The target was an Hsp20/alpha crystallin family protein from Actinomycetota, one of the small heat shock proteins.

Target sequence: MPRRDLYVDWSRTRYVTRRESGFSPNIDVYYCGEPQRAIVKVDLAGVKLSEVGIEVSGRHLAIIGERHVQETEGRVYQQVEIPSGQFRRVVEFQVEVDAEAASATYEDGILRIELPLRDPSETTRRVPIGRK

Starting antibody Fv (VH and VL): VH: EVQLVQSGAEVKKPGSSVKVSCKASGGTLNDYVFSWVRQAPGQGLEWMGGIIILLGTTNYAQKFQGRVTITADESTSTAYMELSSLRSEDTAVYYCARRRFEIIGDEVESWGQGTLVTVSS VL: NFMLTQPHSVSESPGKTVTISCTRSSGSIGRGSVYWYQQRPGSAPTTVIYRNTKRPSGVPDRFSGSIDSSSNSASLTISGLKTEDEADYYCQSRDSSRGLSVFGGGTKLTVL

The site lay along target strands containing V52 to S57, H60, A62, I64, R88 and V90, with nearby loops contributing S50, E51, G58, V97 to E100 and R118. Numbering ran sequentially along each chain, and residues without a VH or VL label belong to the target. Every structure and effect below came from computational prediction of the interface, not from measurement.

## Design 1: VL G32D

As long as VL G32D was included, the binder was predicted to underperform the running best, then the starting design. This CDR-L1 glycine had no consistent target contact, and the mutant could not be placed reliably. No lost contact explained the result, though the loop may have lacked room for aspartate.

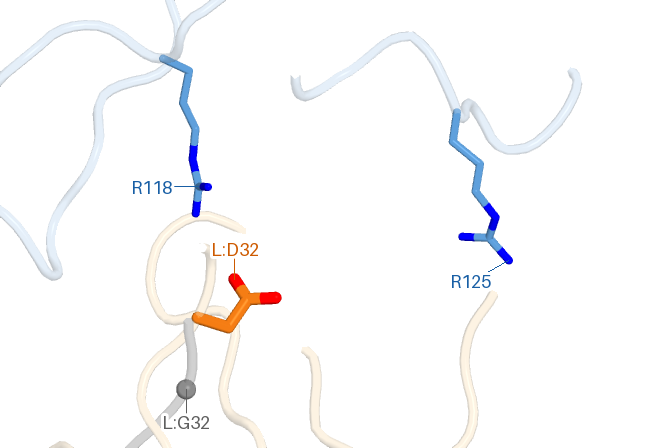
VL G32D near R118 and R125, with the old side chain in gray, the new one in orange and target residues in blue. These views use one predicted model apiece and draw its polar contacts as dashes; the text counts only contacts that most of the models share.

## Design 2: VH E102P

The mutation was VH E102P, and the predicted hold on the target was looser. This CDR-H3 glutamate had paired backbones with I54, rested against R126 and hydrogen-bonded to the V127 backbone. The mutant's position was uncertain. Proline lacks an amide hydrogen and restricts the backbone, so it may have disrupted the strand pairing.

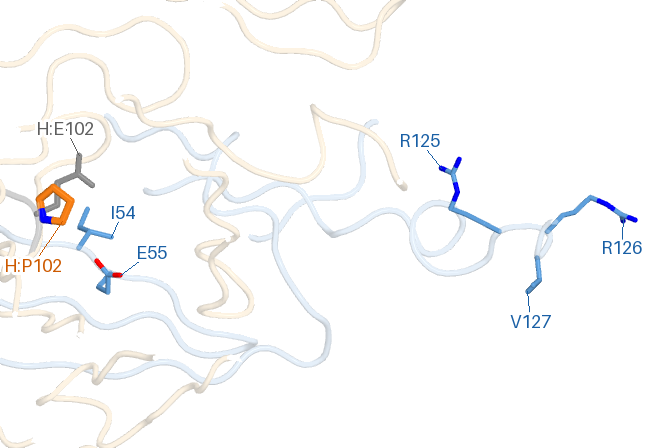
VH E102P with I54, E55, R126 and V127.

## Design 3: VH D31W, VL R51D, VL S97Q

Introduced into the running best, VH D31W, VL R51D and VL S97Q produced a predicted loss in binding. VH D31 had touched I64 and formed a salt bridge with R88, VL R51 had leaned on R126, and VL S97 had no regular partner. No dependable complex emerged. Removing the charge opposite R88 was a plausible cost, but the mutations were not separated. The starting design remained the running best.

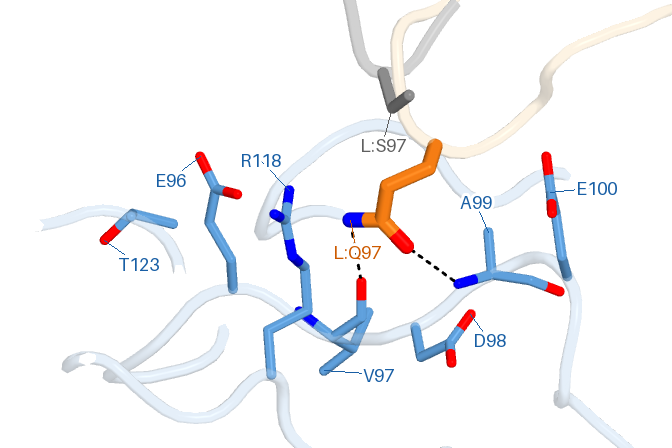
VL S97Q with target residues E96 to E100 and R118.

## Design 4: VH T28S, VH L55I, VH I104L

• [REQUIREMENT]
When a line above includes the word "have", please list that line.

• [RESPONSE BOX]
As long as VL G32D was included, the binder was predicted to underperform the running best, then the starting design. This CDR-L1 glycine had no consistent target contact, and the mutant could not be placed reliably. No lost contact explained the result, though the loop may have lacked room for aspartate.
The mutation was VH E102P, and the predicted hold on the target was looser. This CDR-H3 glutamate had paired backbones with I54, rested against R126 and hydrogen-bonded to the V127 backbone. The mutant's position was uncertain. Proline lacks an amide hydrogen and restricts the backbone, so it may have disrupted the strand pairing.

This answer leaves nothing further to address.